Mit Witz und Esprit beschreibt Lewinsky zunächst das Arbeitsethos des Werbetexters, der Müsli anpreist, obwohl er es nicht ausstehen kann. Das ist ab der ersten Seite äußerst unterhaltsam, auch wenn die zerbrochene Beziehung des Protagonisten behandelt wird. Mit Anspielungen auf vom Journalisten Claas Relotius erfundene Reportagen gegenüber KI-generierten „Tatsachen“, verhandelt Lewinsky, was Autorschaft eigentlich noch bedeutet. Er stellt Mensch und Maschine auch stilistisch gegenüber: Manche Sätze enden im Nichts – solche lesbaren Gedankensprünge finden sich nicht in den KI-Absätzen.

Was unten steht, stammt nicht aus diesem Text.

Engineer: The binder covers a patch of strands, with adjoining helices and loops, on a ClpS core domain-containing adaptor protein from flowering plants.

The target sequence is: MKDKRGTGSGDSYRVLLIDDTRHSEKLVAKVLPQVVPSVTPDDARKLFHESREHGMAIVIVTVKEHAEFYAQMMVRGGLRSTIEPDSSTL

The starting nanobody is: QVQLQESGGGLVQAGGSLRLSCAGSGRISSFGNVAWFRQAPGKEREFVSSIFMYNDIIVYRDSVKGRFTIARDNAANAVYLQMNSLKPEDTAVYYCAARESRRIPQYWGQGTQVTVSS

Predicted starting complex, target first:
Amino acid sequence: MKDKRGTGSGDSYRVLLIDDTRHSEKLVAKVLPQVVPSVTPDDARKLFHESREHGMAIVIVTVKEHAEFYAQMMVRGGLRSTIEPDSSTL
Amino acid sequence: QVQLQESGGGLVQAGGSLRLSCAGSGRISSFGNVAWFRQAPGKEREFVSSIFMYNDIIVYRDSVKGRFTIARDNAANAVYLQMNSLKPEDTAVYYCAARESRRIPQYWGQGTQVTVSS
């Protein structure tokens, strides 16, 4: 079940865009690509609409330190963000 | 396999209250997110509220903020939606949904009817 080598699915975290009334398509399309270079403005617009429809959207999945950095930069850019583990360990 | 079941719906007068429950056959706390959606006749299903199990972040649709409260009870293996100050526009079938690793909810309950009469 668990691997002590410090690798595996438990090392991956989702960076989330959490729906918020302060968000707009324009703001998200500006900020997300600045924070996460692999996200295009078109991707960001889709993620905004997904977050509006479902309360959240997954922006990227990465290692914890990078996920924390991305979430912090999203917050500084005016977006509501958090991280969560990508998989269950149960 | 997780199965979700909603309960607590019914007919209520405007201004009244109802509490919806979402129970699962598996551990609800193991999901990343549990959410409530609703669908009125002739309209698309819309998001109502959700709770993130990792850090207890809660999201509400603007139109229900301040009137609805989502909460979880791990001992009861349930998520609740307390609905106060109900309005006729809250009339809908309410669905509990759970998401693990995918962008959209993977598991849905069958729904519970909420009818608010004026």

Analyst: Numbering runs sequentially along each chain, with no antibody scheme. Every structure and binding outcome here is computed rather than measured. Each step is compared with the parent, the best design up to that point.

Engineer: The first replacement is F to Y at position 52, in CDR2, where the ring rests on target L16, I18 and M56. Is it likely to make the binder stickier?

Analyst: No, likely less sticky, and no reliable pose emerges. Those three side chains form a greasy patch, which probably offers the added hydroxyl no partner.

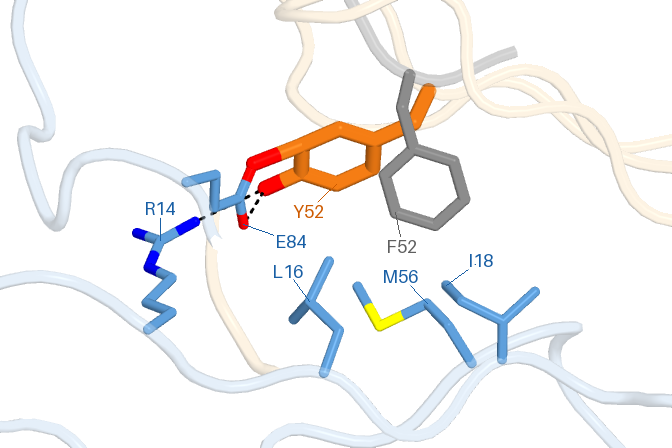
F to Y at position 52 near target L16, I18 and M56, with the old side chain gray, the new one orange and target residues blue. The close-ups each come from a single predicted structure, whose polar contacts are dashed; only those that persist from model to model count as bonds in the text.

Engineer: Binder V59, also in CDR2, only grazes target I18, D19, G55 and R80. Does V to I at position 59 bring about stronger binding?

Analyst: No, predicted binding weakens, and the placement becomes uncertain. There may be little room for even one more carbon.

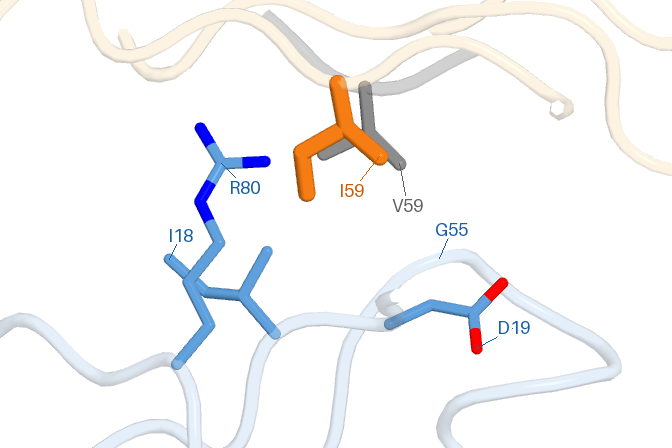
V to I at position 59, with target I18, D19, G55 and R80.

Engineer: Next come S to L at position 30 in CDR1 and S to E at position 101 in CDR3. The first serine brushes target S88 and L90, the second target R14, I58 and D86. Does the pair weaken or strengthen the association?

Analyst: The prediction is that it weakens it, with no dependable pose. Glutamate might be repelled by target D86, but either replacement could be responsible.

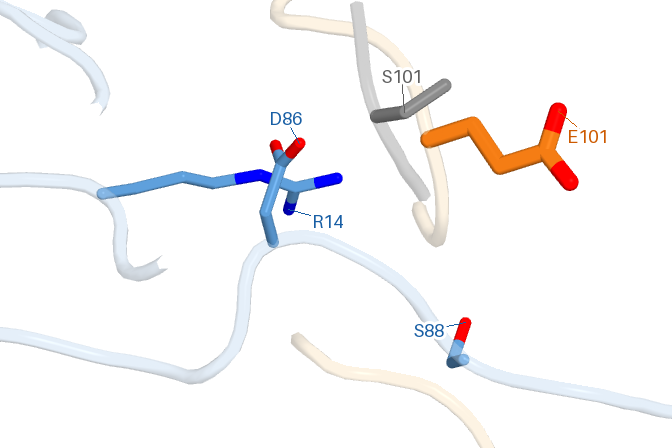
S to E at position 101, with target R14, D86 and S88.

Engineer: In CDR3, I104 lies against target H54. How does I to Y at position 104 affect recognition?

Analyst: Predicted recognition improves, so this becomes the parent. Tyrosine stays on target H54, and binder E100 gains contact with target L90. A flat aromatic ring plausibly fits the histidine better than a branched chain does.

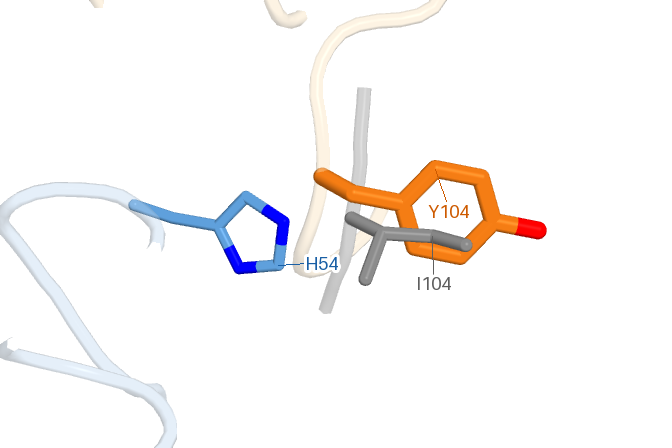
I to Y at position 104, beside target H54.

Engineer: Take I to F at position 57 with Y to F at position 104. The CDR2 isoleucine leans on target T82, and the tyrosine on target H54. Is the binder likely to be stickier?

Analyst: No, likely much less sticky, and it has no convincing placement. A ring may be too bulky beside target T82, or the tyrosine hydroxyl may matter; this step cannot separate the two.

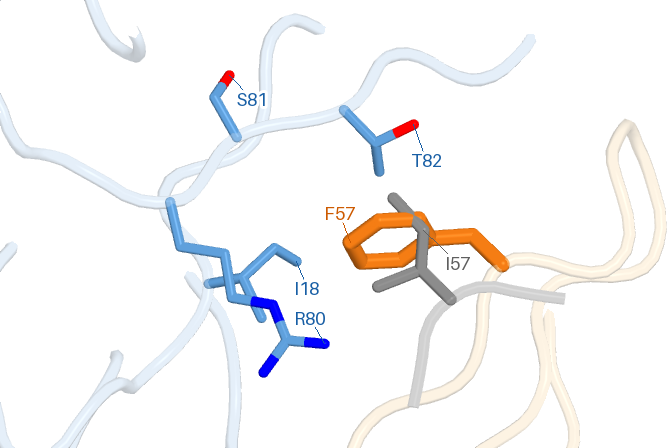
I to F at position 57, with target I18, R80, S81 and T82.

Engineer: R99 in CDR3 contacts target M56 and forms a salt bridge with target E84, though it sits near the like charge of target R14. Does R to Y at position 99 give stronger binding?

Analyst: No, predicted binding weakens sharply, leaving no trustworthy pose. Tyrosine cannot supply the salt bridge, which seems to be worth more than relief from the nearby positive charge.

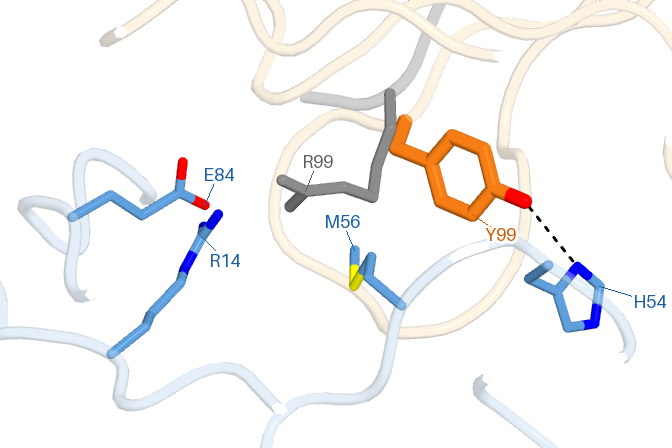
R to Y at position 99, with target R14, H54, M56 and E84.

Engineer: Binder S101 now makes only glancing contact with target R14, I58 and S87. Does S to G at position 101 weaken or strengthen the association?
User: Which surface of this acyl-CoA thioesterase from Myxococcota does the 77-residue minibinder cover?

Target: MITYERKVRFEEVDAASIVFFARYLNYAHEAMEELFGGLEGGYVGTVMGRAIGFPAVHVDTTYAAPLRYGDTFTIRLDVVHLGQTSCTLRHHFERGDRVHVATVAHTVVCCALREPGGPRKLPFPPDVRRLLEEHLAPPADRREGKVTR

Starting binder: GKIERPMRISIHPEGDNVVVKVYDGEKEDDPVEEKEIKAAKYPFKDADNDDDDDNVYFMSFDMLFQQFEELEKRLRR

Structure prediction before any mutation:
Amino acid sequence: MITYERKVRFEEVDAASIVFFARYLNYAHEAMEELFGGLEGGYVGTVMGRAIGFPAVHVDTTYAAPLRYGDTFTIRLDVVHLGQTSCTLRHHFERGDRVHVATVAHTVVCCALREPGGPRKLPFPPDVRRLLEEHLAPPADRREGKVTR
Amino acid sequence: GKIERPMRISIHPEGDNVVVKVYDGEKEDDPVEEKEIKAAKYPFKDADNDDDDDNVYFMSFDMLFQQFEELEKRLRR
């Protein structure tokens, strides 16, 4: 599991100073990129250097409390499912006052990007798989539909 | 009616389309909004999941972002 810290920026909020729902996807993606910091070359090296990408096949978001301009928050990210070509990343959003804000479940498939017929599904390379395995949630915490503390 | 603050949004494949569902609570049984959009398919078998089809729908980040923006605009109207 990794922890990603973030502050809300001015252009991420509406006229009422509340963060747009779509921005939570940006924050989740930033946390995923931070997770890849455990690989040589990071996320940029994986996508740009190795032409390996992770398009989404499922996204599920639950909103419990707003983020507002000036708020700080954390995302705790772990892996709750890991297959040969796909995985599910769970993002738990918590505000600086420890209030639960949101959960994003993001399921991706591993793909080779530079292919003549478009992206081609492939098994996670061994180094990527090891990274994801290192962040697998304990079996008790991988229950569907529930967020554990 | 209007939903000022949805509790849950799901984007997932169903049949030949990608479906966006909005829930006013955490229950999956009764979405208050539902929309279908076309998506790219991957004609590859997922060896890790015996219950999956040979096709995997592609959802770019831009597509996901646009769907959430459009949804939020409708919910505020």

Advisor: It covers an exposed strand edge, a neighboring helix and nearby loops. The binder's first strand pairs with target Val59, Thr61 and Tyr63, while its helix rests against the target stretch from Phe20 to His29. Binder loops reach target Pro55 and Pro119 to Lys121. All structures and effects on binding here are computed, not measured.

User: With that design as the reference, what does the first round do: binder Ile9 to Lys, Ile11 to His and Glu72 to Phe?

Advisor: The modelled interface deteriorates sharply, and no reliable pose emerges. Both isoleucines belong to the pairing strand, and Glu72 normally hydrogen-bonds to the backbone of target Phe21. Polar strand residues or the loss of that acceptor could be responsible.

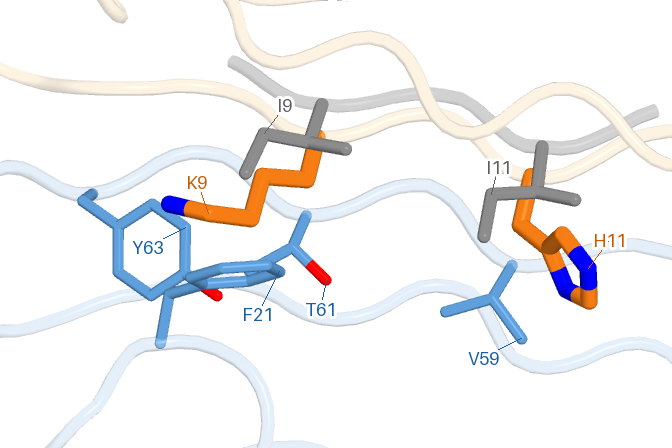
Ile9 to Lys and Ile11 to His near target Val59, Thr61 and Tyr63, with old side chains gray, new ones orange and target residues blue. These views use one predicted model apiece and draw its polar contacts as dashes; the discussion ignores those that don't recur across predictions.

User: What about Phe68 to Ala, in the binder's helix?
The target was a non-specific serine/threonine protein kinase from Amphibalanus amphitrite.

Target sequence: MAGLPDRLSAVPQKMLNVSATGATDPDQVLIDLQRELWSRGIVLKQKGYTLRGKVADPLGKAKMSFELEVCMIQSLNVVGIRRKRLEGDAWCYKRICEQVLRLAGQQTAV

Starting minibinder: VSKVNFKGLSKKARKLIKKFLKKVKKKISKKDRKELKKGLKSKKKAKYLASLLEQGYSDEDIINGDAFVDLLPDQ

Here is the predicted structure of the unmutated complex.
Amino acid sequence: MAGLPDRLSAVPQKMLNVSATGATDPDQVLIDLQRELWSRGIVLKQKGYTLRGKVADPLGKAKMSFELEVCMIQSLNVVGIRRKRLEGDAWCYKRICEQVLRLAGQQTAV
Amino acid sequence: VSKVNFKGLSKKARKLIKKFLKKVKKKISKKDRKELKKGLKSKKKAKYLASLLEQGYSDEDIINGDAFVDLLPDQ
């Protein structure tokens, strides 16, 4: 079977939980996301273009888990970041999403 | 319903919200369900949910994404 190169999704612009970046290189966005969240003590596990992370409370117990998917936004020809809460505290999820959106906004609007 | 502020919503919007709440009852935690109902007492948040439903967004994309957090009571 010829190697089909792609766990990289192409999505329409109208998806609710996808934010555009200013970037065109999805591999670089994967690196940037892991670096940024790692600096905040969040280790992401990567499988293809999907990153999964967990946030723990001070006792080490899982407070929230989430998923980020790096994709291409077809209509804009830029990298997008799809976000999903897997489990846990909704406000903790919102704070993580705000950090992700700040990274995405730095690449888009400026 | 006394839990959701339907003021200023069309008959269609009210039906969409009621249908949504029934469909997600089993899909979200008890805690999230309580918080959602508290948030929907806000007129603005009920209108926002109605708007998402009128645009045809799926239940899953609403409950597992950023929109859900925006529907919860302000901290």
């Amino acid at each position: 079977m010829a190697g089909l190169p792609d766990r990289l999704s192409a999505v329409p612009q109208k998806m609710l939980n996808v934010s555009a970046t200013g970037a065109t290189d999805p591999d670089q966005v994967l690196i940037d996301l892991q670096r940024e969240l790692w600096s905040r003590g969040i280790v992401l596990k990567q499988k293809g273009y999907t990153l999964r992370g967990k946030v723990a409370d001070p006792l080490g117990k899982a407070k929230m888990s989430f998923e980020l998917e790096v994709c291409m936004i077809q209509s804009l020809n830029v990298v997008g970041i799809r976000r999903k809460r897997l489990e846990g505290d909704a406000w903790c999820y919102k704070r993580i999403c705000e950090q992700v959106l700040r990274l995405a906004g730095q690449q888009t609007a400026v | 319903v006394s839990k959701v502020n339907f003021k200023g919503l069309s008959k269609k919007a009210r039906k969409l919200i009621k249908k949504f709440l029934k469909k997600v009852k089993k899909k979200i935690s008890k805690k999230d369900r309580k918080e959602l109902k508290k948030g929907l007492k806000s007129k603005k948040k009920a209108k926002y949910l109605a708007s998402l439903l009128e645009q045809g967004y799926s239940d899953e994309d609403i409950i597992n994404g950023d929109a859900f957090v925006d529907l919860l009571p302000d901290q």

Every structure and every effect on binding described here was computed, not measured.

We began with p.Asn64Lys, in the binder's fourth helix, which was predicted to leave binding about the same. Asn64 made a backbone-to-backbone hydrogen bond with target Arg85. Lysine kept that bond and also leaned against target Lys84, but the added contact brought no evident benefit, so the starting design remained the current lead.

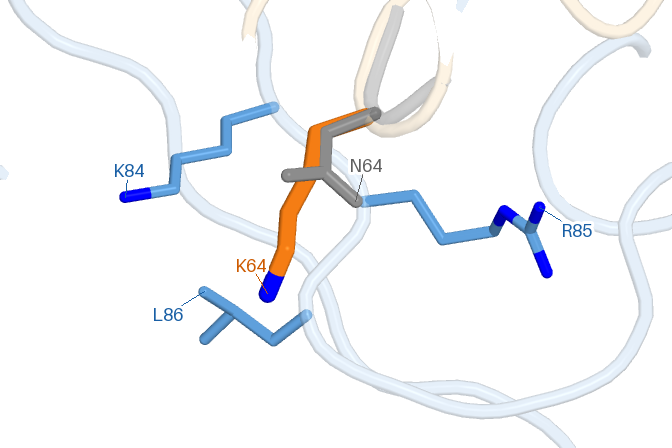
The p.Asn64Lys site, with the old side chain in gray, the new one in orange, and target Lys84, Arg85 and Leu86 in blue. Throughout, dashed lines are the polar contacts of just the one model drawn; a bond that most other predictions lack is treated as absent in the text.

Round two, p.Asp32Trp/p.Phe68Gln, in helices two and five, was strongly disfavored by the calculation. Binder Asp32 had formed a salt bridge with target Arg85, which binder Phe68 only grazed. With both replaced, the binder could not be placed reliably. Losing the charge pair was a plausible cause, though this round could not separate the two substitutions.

Der Spannungsbogen zeichnet den Weg vom spielerischen Ausprobieren bis zur Abhängigkeit nach. Der zynische Protagonist befreit sich aus der Unterwürfigkeit, die seine privaten und beruflichen Beziehungen kennzeichneten, und erlangt als Autor Macht über seine Erzählung. Doch nur bedingt aus eigener Kraft: „Die künstliche Intelligenz hätte es ebenso gut gemacht. / Besser.“, reflektiert er sein Schaffen. Und: „Meine eigene Intelligenz lügt fast so gut wie die künstliche.“ Bald befindet er sich im permanenten Dialog mit der KI. Alles läuft gut, bis das als wahre Geschichte vermarktete Buch zum Bestseller wird. Wie jetzt mit immer drängenderen Fragen nach den vermeintlichen Tatsachen umgehen? Er trickst die der KI einprogrammierte Ethik aus und fragt das Programm um Rat. Das liest sich immer noch sehr unterhaltsam, doch zunehmend schwingen ernstere Töne mit.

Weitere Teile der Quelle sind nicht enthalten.